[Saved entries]
****************************************
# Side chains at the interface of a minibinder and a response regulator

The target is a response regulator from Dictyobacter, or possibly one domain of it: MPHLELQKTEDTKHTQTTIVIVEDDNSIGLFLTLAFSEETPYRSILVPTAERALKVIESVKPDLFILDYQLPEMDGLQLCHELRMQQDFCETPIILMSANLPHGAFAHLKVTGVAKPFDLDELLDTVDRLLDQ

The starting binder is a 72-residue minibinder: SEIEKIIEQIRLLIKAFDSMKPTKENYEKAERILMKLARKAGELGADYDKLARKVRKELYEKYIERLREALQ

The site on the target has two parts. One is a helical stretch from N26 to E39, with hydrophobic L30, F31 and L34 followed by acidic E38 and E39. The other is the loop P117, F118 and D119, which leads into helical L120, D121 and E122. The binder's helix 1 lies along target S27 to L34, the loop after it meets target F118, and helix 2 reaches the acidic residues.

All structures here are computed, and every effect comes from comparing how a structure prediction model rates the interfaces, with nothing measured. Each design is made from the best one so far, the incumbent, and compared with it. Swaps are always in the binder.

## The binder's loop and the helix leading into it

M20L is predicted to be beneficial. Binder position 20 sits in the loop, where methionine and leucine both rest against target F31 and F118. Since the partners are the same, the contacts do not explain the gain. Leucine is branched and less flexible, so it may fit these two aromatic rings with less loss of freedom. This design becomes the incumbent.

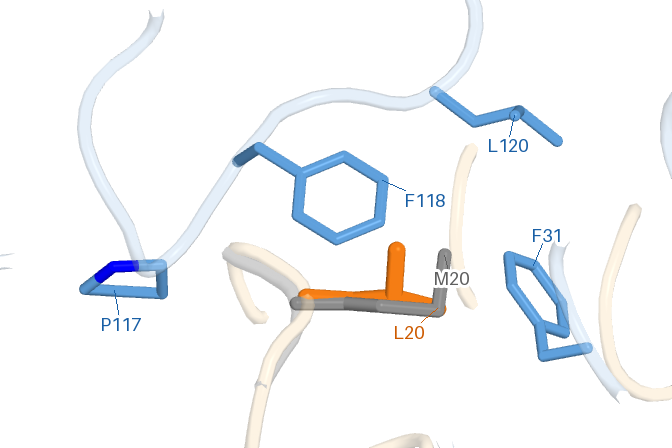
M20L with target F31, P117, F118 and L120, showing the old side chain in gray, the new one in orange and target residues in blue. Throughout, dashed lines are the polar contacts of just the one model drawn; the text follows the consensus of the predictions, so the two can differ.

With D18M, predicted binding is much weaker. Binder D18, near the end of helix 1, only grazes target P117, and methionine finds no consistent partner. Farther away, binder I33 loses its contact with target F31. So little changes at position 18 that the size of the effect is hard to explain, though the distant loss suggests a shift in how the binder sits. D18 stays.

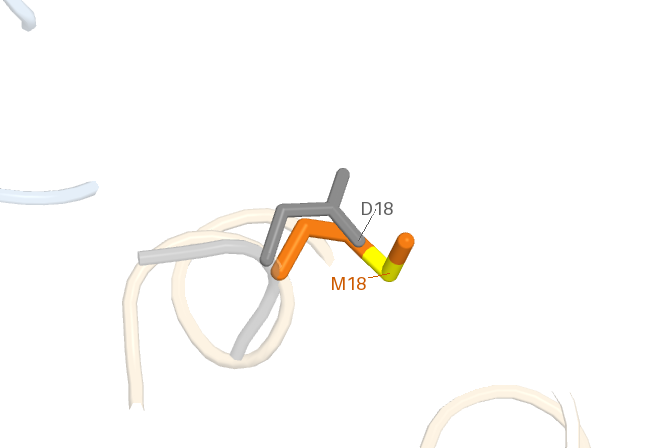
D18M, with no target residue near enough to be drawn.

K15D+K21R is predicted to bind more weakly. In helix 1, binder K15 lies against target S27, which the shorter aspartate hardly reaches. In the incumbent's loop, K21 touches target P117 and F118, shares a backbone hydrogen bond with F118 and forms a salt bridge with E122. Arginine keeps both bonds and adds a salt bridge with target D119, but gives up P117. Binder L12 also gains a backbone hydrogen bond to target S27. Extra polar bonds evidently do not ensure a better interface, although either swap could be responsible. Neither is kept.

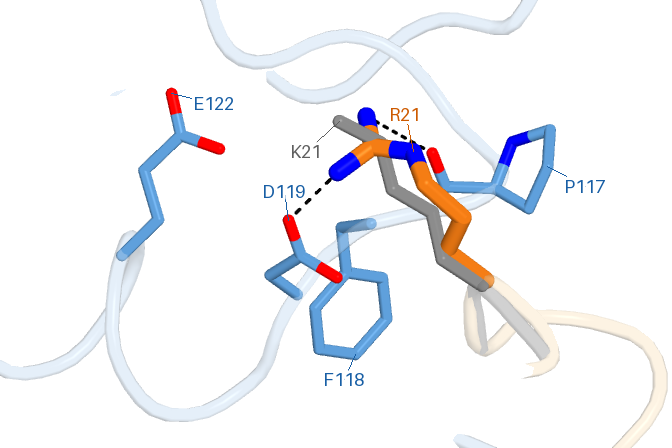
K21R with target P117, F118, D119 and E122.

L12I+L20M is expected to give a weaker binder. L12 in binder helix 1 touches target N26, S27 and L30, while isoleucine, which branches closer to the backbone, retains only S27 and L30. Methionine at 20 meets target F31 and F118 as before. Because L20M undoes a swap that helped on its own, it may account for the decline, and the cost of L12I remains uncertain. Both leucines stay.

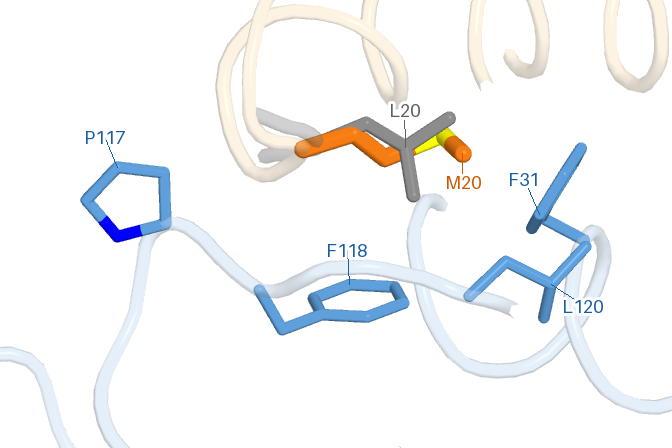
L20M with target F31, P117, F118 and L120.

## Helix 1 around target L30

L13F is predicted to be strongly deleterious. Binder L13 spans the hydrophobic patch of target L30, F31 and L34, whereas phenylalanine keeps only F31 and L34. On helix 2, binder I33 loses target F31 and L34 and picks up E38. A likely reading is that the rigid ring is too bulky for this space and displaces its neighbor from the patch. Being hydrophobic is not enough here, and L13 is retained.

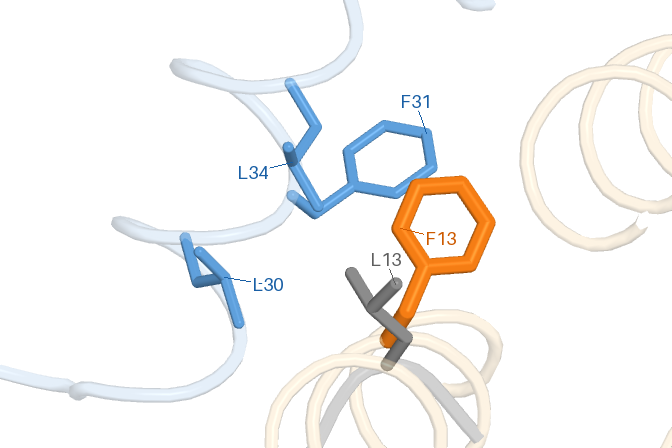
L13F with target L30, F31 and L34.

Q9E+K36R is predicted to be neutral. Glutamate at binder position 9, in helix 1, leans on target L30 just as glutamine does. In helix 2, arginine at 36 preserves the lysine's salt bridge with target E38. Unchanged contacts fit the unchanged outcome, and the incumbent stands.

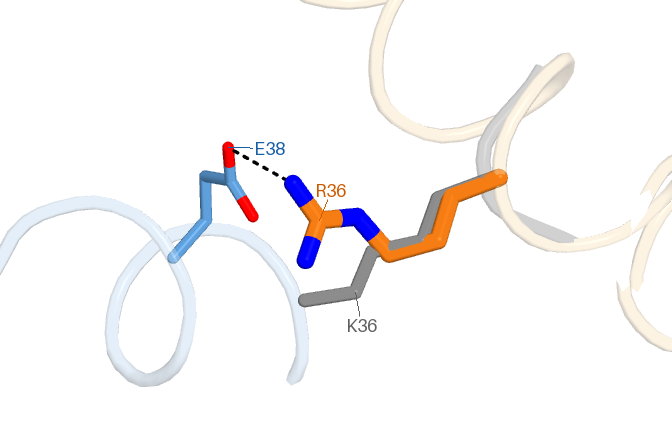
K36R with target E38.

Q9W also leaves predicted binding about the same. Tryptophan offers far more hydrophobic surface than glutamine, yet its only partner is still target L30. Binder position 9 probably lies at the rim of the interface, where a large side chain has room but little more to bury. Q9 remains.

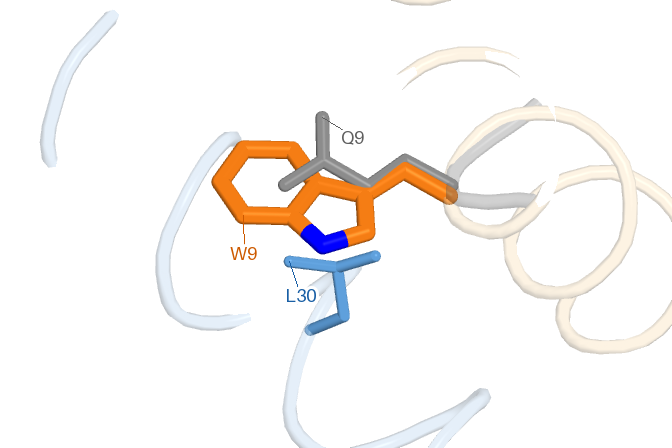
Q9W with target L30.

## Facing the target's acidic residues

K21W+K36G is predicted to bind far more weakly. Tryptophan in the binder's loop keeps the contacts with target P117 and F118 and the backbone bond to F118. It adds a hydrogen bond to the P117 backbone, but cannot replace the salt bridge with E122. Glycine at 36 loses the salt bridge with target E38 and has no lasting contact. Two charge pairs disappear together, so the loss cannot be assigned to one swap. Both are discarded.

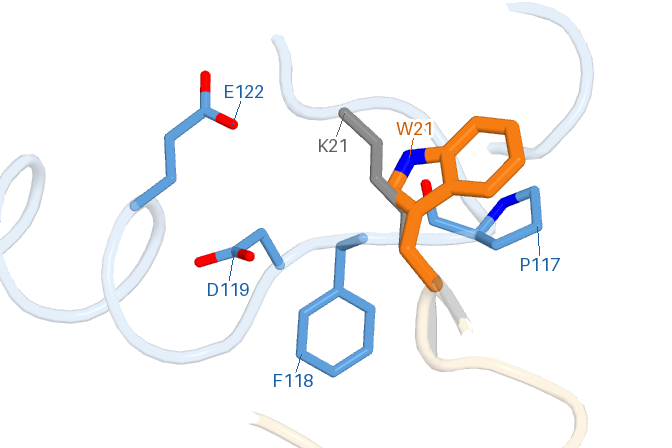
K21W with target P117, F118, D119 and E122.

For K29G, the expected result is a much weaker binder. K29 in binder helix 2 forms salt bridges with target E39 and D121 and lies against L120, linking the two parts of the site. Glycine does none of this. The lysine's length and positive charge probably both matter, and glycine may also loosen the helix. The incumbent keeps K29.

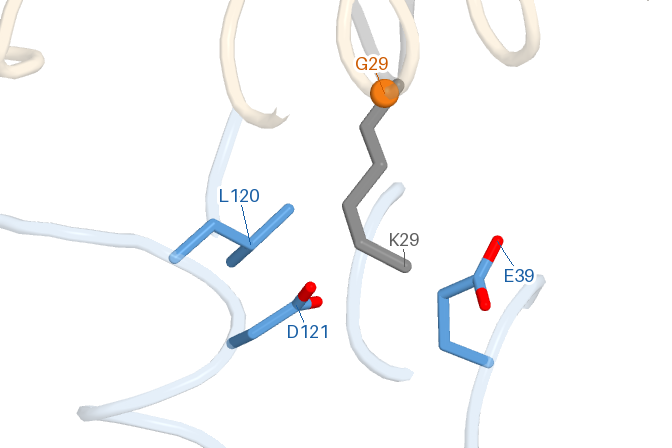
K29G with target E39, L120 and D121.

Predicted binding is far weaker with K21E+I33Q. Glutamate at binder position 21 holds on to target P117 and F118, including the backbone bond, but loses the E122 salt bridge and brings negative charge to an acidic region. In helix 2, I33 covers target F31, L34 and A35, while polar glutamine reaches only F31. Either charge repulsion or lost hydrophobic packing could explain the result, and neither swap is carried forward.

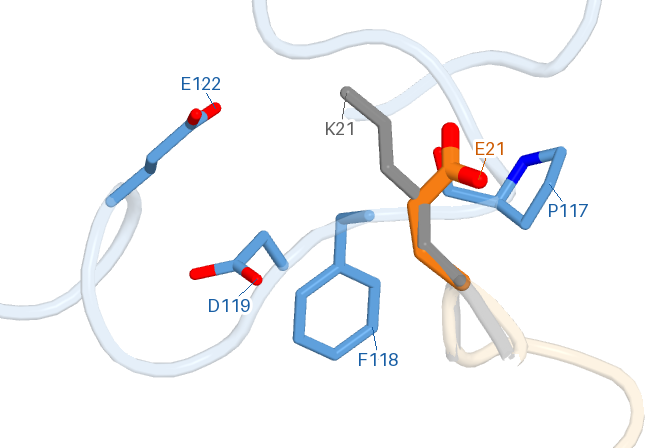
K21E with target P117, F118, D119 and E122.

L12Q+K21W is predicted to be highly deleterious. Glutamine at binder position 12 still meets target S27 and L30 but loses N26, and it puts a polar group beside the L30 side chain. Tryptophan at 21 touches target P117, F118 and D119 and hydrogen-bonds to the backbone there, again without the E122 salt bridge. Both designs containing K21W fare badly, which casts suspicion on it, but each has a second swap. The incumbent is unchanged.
****************************************
__What you should do__: What is needed is a word-for-word restatement of the entries, minus any pictures.

__Output for this task__:
# Side chains at the interface of a minibinder and a response regulator

The target is a response regulator from Dictyobacter, or possibly one domain of it: MPHLELQKTEDTKHTQTTIVIVEDDNSIGLFLTLAFSEETPYRSILVPTAERALKVIESVKPDLFILDYQLPEMDGLQLCHELRMQQDFCETPIILMSANLPHGAFAHLKVTGVAKPFDLDELLDTVDRLLDQ

The starting binder is a 72-residue minibinder: SEIEKIIEQIRLLIKAFDSMKPTKENYEKAERILMKLARKAGELGADYDKLARKVRKELYEKYIERLREALQ

The site on the target has two parts. One is a helical stretch from N26 to E39, with hydrophobic L30, F31 and L34 followed by acidic E38 and E39. The other is the loop P117, F118 and D119, which leads into helical L120, D121 and E122. The binder's helix 1 lies along target S27 to L34, the loop after it meets target F118, and helix 2 reaches the acidic residues.

All structures here are computed, and every effect comes from comparing how a structure prediction model rates the interfaces, with nothing measured. Each design is made from the best one so far, the incumbent, and compared with it. Swaps are always in the binder.

## The binder's loop and the helix leading into it

M20L is predicted to be beneficial. Binder position 20 sits in the loop, where methionine and leucine both rest against target F31 and F118. Since the partners are the same, the contacts do not explain the gain. Leucine is branched and less flexible, so it may fit these two aromatic rings with less loss of freedom. This design becomes the incumbent.

M20L with target F31, P117, F118 and L120, showing the old side chain in gray, the new one in orange and target residues in blue. Throughout, dashed lines are the polar contacts of just the one model drawn; the text follows the consensus of the predictions, so the two can differ.

With D18M, predicted binding is much weaker. Binder D18, near the end of helix 1, only grazes target P117, and methionine finds no consistent partner. Farther away, binder I33 loses its contact with target F31. So little changes at position 18 that the size of the effect is hard to explain, though the distant loss suggests a shift in how the binder sits. D18 stays.

D18M, with no target residue near enough to be drawn.

K15D+K21R is predicted to bind more weakly. In helix 1, binder K15 lies against target S27, which the shorter aspartate hardly reaches. In the incumbent's loop, K21 touches target P117 and F118, shares a backbone hydrogen bond with F118 and forms a salt bridge with E122. Arginine keeps both bonds and adds a salt bridge with target D119, but gives up P117. Binder L12 also gains a backbone hydrogen bond to target S27. Extra polar bonds evidently do not ensure a better interface, although either swap could be responsible. Neither is kept.

K21R with target P117, F118, D119 and E122.

L12I+L20M is expected to give a weaker binder. L12 in binder helix 1 touches target N26, S27 and L30, while isoleucine, which branches closer to the backbone, retains only S27 and L30. Methionine at 20 meets target F31 and F118 as before. Because L20M undoes a swap that helped on its own, it may account for the decline, and the cost of L12I remains uncertain. Both leucines stay.

L20M with target F31, P117, F118 and L120.

## Helix 1 around target L30

L13F is predicted to be strongly deleterious. Binder L13 spans the hydrophobic patch of target L30, F31 and L34, whereas phenylalanine keeps only F31 and L34. On helix 2, binder I33 loses target F31 and L34 and picks up E38. A likely reading is that the rigid ring is too bulky for this space and displaces its neighbor from the patch. Being hydrophobic is not enough here, and L13 is retained.

L13F with target L30, F31 and L34.

Q9E+K36R is predicted to be neutral. Glutamate at binder position 9, in helix 1, leans on target L30 just as glutamine does. In helix 2, arginine at 36 preserves the lysine's salt bridge with target E38. Unchanged contacts fit the unchanged outcome, and the incumbent stands.

K36R with target E38.

Q9W also leaves predicted binding about the same. Tryptophan offers far more hydrophobic surface than glutamine, yet its only partner is still target L30. Binder position 9 probably lies at the rim of the interface, where a large side chain has room but little more to bury. Q9 remains.

Q9W with target L30.

## Facing the target's acidic residues

K21W+K36G is predicted to bind far more weakly. Tryptophan in the binder's loop keeps the contacts with target P117 and F118 and the backbone bond to F118. It adds a hydrogen bond to the P117 backbone, but cannot replace the salt bridge with E122. Glycine at 36 loses the salt bridge with target E38 and has no lasting contact. Two charge pairs disappear together, so the loss cannot be assigned to one swap. Both are discarded.

K21W with target P117, F118, D119 and E122.

For K29G, the expected result is a much weaker binder. K29 in binder helix 2 forms salt bridges with target E39 and D121 and lies against L120, linking the two parts of the site. Glycine does none of this. The lysine's length and positive charge probably both matter, and glycine may also loosen the helix. The incumbent keeps K29.

K29G with target E39, L120 and D121.

Predicted binding is far weaker with K21E+I33Q. Glutamate at binder position 21 holds on to target P117 and F118, including the backbone bond, but loses the E122 salt bridge and brings negative charge to an acidic region. In helix 2, I33 covers target F31, L34 and A35, while polar glutamine reaches only F31. Either charge repulsion or lost hydrophobic packing could explain the result, and neither swap is carried forward.

K21E with target P117, F118, D119 and E122.

L12Q+K21W is predicted to be highly deleterious. Glutamine at binder position 12 still meets target S27 and L30 but loses N26, and it puts a polar group beside the L30 side chain. Tryptophan at 21 touches target P117, F118 and D119 and hydrogen-bonds to the backbone there, again without the E122 salt bridge. Both designs containing K21W fare badly, which casts suspicion on it, but each has a second swap. The incumbent is unchanged.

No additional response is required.